▸ **PROBLEM TO SOLVE**:
Pictures are to be left out, and only the lines below starting at the one with "Modeller: All structures" and ending at the one with "Leucine 33 to asparagine near" are to be reproduced, each exactly, both ends included.

▸ **PROVIDED MATERIAL**:
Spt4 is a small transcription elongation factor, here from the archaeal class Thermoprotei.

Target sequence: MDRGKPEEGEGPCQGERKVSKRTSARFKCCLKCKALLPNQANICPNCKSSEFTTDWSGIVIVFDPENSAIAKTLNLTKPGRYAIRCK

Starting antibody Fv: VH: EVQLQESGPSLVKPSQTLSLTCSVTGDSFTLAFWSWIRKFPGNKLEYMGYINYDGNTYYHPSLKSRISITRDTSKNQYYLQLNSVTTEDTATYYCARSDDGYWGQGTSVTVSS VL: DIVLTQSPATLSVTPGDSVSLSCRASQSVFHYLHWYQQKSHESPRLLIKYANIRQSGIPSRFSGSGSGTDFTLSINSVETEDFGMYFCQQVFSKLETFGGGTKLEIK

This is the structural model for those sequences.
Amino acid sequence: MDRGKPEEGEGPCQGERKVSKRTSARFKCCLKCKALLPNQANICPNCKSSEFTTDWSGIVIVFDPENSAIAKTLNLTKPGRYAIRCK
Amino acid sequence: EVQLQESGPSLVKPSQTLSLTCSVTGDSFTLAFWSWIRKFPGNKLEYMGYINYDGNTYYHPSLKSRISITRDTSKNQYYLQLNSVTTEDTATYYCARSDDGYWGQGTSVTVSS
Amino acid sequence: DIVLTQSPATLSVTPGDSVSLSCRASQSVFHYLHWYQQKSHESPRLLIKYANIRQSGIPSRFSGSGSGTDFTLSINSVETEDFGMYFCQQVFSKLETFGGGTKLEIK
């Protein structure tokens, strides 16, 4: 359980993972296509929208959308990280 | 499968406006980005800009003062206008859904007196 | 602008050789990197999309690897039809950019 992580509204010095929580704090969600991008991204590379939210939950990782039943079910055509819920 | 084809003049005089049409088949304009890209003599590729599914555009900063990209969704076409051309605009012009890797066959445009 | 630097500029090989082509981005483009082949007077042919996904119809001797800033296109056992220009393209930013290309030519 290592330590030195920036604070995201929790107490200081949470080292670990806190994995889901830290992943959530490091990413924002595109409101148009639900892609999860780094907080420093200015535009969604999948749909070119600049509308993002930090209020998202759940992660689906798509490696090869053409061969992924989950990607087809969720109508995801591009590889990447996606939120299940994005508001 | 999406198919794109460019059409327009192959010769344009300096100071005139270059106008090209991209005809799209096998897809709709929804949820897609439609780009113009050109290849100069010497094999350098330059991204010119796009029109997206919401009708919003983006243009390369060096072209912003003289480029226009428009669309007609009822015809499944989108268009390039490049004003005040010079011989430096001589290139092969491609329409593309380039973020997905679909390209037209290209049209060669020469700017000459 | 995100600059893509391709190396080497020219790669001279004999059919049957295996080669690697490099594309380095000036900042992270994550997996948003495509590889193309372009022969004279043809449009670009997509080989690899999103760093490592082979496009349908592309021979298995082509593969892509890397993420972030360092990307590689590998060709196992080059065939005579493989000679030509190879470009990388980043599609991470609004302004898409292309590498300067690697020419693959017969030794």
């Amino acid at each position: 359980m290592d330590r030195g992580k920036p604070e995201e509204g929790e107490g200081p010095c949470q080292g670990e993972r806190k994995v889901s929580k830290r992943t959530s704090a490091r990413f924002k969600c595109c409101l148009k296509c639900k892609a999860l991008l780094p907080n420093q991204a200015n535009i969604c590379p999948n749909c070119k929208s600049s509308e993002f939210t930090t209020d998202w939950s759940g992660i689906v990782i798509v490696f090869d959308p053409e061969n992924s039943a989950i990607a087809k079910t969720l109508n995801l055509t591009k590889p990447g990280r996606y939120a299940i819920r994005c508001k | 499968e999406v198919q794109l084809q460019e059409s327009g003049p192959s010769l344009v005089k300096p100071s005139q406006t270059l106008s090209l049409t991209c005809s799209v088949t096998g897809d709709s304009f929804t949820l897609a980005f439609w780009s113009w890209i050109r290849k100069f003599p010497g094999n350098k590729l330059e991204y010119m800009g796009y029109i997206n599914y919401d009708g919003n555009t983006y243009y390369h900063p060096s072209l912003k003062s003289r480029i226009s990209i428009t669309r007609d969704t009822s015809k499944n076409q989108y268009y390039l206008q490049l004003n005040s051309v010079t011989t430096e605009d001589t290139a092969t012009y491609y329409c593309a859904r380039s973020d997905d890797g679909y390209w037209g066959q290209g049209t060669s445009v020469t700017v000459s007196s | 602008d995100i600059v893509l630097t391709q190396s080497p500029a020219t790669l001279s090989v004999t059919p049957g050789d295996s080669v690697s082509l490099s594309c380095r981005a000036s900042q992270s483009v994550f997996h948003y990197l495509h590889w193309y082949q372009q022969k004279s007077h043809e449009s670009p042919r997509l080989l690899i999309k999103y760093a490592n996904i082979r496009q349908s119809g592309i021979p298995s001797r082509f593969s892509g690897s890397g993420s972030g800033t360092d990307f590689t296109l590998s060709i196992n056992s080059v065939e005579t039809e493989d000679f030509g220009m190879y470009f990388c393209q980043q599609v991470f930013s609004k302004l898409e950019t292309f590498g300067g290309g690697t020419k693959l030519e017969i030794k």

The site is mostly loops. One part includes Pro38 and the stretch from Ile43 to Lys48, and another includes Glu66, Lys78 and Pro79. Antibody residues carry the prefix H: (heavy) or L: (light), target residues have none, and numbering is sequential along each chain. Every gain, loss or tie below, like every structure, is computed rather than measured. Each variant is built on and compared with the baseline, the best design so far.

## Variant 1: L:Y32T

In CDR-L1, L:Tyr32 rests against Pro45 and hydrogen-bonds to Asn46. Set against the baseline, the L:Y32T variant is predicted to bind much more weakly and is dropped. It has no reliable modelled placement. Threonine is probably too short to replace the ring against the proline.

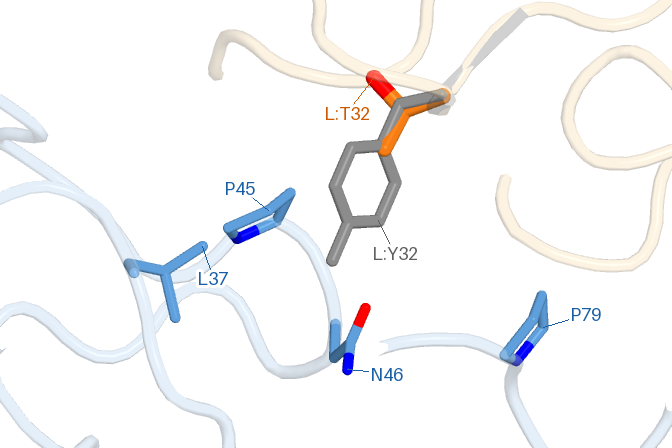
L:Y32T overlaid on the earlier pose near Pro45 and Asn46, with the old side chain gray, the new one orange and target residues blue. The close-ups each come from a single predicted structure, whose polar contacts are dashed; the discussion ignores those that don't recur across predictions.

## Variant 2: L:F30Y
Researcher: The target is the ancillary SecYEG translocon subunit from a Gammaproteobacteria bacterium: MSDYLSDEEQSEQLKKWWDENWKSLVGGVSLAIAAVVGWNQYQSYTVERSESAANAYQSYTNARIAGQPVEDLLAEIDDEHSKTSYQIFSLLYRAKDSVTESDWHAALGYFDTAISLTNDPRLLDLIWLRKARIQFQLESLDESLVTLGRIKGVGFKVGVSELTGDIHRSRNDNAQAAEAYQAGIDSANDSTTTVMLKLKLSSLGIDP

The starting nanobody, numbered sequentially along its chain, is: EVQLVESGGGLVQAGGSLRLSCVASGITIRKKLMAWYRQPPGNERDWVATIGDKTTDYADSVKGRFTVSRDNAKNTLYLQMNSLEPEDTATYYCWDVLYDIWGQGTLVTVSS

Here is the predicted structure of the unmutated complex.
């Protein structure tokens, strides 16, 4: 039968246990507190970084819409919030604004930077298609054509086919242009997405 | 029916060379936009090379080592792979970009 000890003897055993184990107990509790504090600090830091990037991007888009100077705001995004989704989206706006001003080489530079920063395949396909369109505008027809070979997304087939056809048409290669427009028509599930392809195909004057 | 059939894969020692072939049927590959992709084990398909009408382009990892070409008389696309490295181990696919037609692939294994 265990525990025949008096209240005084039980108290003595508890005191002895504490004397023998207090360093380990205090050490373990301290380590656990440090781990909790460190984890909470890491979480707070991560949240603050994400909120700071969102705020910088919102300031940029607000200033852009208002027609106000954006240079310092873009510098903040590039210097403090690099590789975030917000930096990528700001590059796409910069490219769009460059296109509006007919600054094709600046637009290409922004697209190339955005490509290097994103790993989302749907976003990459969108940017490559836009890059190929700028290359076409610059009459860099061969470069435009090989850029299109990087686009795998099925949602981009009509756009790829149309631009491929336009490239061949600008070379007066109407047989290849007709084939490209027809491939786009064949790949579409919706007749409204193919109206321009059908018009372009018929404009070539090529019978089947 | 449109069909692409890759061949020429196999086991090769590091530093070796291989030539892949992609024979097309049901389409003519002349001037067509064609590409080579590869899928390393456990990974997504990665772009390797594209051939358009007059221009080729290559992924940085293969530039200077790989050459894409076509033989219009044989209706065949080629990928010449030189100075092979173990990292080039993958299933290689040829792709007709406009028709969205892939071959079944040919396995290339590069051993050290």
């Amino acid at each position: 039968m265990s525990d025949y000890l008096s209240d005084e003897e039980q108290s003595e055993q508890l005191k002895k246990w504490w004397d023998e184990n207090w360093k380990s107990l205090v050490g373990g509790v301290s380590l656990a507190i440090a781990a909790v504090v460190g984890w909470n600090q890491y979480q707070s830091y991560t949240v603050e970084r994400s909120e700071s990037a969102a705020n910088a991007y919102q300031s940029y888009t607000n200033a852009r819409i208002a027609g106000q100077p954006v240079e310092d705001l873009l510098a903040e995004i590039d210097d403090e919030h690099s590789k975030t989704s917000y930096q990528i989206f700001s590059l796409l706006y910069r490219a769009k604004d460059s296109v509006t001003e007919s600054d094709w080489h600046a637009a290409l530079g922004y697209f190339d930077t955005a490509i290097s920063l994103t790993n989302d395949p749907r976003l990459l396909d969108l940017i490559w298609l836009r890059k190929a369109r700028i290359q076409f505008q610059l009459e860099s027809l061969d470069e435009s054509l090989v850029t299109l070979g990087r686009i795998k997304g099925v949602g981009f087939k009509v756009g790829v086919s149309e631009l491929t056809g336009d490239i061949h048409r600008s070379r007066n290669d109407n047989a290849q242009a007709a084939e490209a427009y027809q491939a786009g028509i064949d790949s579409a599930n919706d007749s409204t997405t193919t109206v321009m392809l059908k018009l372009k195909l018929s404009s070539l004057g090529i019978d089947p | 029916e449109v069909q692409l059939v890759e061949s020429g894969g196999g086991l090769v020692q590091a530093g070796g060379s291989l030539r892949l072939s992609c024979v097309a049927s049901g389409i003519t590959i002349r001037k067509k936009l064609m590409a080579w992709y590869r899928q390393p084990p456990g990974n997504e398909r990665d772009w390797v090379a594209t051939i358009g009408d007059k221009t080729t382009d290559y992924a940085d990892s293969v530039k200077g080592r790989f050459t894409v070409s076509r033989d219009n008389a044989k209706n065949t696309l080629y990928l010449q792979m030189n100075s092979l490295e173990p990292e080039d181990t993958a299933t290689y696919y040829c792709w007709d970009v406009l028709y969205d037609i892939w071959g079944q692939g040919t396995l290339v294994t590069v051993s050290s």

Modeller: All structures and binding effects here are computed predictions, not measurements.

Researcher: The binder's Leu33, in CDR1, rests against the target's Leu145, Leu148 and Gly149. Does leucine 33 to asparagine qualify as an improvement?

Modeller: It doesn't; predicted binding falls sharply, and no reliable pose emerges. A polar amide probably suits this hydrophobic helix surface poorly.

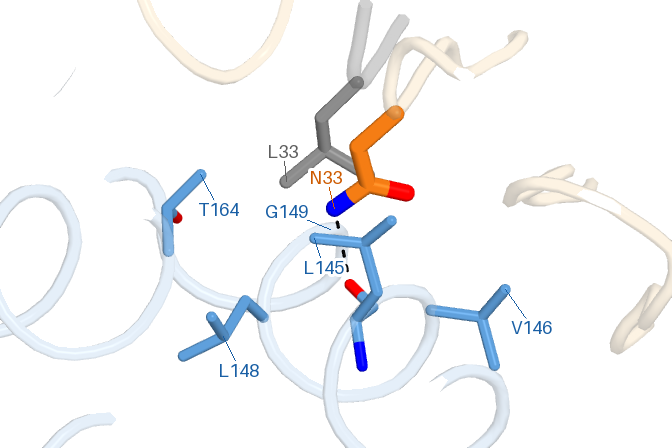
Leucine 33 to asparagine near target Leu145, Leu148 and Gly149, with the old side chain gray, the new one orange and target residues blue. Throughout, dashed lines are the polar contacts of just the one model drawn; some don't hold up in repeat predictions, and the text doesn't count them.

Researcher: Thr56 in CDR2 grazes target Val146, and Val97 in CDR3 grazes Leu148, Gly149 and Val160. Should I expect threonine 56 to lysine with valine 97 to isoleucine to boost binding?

▸ **RESPONSE AREA**:
Modeller: All structures and binding effects here are computed predictions, not measurements.

Researcher: The binder's Leu33, in CDR1, rests against the target's Leu145, Leu148 and Gly149. Does leucine 33 to asparagine qualify as an improvement?

Modeller: It doesn't; predicted binding falls sharply, and no reliable pose emerges. A polar amide probably suits this hydrophobic helix surface poorly.

Leucine 33 to asparagine near target Leu145, Leu148 and Gly149, with the old side chain gray, the new one orange and target residues blue. Throughout, dashed lines are the polar contacts of just the one model drawn; some don't hold up in repeat predictions, and the text doesn't count them.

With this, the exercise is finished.